Читать «Польское Наследство» онлайн - страница 382
Владимир Дмитриевич Романовский
– Нет.
Анхвиса подперла подбородок кулаком и мрачно поглядела на дочь.
– От кого ж ты это прижила? – спросила она.
– Не твое дело. Я у тебя поживу какое-то время.
– Пока не родишь. А чадо мне отдашь.
– Нет, чадо я тебе не отдам. Сама буду растить.
– Чадо – не укроп. Впрочем, ты и укроп-то растить не умеешь.
– Пожрать не найдется ли, мать? Ужасно жрать хочу.
Мать и дочь, поругиваясь, переместили от печи на стол закуски и стали насыщаться, делая похожие движения. Обе заметно добрели по мере поглощения пищи.
– Ну так все-таки, скажи мне, кто он, как зовут? Бросил он тебя?
– Я сама ушла. Старый он и вредный.
– Старый?
– Твоего возраста примерно.
– А какой у меня возраст?
– Не помню. Лет пятьдесят-шестьдесят.
– Сволочь ты, змея подколодная. Мне сорок четыре года.
– А, да? Я думала, что больше. Выглядишь старо.
– Кто он?
– Да так … Болярин один…
– Болярин? Ну, тогда дело пропащее. Болярина ты жениться на себе не заставишь.
– Он предлагал.
– Не ври.
– Не хочешь – не верь. Мне-то что.
– Он тебя любит? Эка дура…
– Не знаю.
– Что-то ты врешь, по-моему. С чего это болярин захотел бы на тебе жениться?
– На тебе ведь тоже чуть не женился один. Правда, было это давно, да и врешь ты, наверное.
– Не груби матери!
– Не ори. Он меня слезно умолял выйти за него замуж. На коленях стоял один раз. Дорогие подарки все время делал.
– И жену свою, наверное, зарезал, ради тебя.
– Может быть. Не знаю.
– Зачем же ты ему отказала?
– А я сама себе хозяйка потому что. Что хочу, то и делаю. И дочка у него есть, сука страшнейшая, гадина, глаза б мои не глядели. Из-за дочки все и расстроилось.
– Не думаю. Как зовут болярина-то? Киевский болярин?

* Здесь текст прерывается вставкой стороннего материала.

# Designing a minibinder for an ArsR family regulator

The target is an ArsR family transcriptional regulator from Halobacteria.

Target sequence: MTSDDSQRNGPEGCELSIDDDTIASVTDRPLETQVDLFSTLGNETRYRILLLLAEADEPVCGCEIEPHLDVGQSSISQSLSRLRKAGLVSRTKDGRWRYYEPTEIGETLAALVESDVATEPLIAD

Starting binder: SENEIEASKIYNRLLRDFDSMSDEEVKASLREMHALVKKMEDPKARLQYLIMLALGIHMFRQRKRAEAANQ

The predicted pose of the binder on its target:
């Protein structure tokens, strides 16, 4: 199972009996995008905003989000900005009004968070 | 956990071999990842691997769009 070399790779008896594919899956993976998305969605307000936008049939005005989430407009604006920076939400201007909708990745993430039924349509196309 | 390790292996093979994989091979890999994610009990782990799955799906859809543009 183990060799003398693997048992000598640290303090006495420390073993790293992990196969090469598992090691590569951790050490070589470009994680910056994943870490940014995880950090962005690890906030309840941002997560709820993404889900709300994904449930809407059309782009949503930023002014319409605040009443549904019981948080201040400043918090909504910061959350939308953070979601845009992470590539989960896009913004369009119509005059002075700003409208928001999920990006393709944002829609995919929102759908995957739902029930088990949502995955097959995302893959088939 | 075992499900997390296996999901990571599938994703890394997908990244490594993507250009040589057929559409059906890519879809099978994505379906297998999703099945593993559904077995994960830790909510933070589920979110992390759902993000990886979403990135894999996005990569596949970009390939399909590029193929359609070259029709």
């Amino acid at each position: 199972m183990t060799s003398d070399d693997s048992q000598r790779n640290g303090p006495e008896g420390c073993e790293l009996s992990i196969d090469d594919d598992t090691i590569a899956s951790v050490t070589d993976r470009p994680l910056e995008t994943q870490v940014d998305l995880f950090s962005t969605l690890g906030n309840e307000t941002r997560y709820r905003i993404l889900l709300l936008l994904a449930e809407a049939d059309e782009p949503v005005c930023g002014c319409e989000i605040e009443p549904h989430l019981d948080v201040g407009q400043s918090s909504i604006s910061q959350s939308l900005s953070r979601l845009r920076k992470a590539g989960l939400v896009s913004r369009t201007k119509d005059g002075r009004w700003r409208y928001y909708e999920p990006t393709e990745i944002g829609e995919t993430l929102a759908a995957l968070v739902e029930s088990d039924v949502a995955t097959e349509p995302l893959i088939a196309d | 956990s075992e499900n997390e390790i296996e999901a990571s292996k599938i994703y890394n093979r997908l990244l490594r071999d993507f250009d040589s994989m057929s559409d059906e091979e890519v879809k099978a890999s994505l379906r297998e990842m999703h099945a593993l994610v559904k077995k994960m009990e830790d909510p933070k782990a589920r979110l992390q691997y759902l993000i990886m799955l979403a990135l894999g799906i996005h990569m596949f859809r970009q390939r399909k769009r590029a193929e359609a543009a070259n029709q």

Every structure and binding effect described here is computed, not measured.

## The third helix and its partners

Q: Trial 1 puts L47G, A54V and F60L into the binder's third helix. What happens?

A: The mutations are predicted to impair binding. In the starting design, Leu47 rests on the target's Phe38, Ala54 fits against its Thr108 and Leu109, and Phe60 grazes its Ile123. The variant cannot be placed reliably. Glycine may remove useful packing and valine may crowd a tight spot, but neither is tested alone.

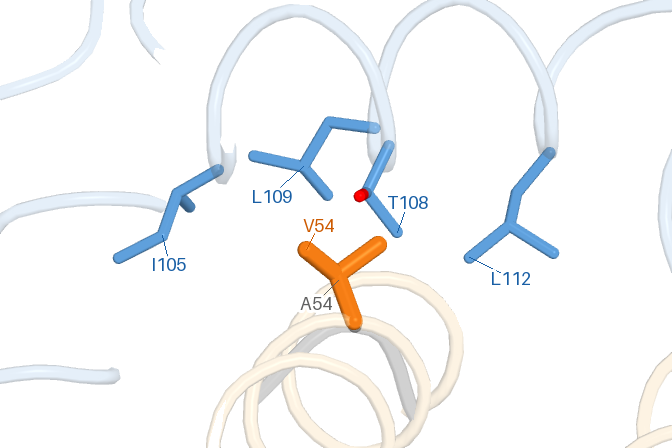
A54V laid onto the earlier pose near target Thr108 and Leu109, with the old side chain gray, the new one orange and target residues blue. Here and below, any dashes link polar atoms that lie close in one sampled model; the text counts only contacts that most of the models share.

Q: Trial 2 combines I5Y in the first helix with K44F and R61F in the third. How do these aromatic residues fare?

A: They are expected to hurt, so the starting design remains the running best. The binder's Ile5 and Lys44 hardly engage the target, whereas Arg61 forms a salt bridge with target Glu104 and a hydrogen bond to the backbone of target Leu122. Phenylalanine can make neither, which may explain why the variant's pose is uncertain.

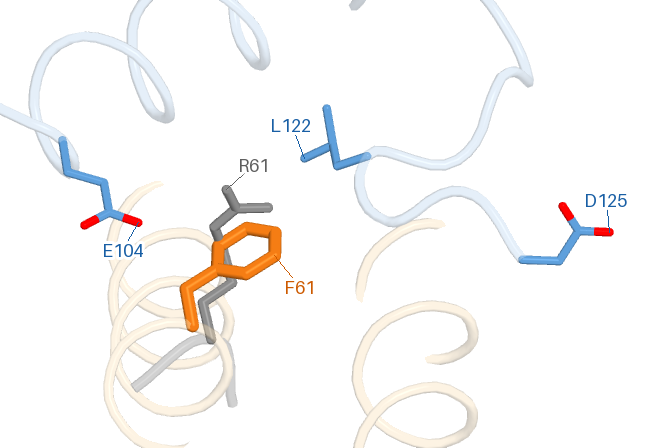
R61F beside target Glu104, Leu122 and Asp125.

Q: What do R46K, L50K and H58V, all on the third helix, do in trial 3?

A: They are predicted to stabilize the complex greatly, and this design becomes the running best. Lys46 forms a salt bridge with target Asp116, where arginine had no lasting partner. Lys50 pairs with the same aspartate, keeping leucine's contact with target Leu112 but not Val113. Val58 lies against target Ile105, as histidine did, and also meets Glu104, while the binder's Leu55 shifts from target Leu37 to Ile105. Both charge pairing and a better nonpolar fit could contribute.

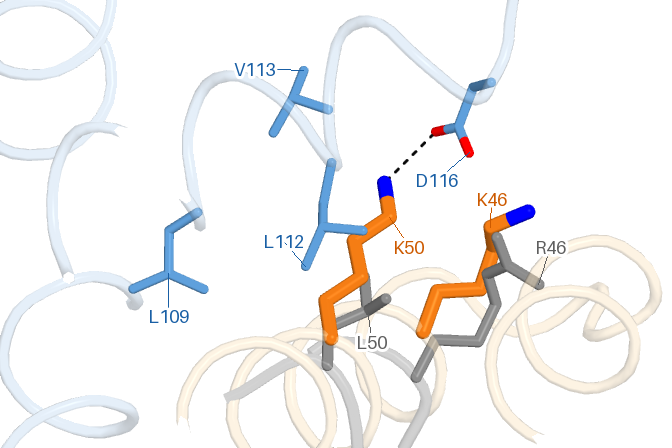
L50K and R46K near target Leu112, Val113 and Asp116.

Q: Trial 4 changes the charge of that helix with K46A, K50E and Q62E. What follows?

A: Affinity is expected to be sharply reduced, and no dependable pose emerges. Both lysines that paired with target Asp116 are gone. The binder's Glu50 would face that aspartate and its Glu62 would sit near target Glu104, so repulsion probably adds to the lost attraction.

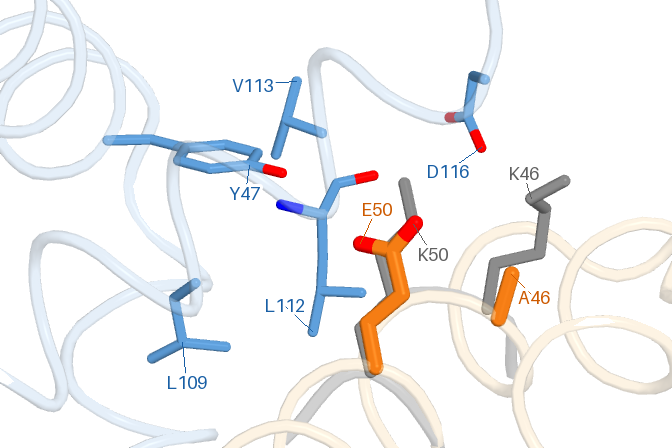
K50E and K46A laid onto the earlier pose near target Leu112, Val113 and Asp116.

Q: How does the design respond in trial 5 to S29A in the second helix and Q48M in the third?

– С киевским я бы осталась. Нет, не киевский. С севера он. Не помню – из Мурома вроде.
– Ага. А живет в Киеве?
– Пока в Киеве.
– Вдовец?
– Не знаю.
– Как все-таки звать-то его?
– Гостемил.
У Анхвисы округлились глаза.
– Гостемил?
– Да.
– Из рода Моровичей?
– Э … Может и из них. Не знаю. А что?
– Дура ты, Астрар. Неимоверная дура. Непроходимая.
– Ну и подумаешь. Пусть я буду дура. Соленого ничего нет? Ужасно хочется.
***
Никто не знал на самом деле, чего стоило Казимиру превращение из бесшабашного юноши в польского правителя – кроме его жены. Мария, увидев, в каком состоянии вернулся Казимир от матери, рыдающей над трупом Бьярке, уложила его в постель, отдала несколько приказаний слугам, и заперла дверь спальни на все засовы. Казимира рвало, обдавало жаром, било ознобом, он с трудом дышал, из горла вылетали страшные булькающие звуки, шла носом кровь. Мария отпаивала его куриным отваром, помогала ему ходить в умывальную и в нужник, сама, ночью, выносила отхожие лохани и чаны, сама меняла ему рубахи и белье, говорила с ним ласково, как с ребенком – в общем, была и матерью, и нянькой, и сиделкой, и любовницей одновременно. Через четыре дня Казимиру стало лучше. На пятый день он снова мог появляться на публике. И вскоре выступил в поход.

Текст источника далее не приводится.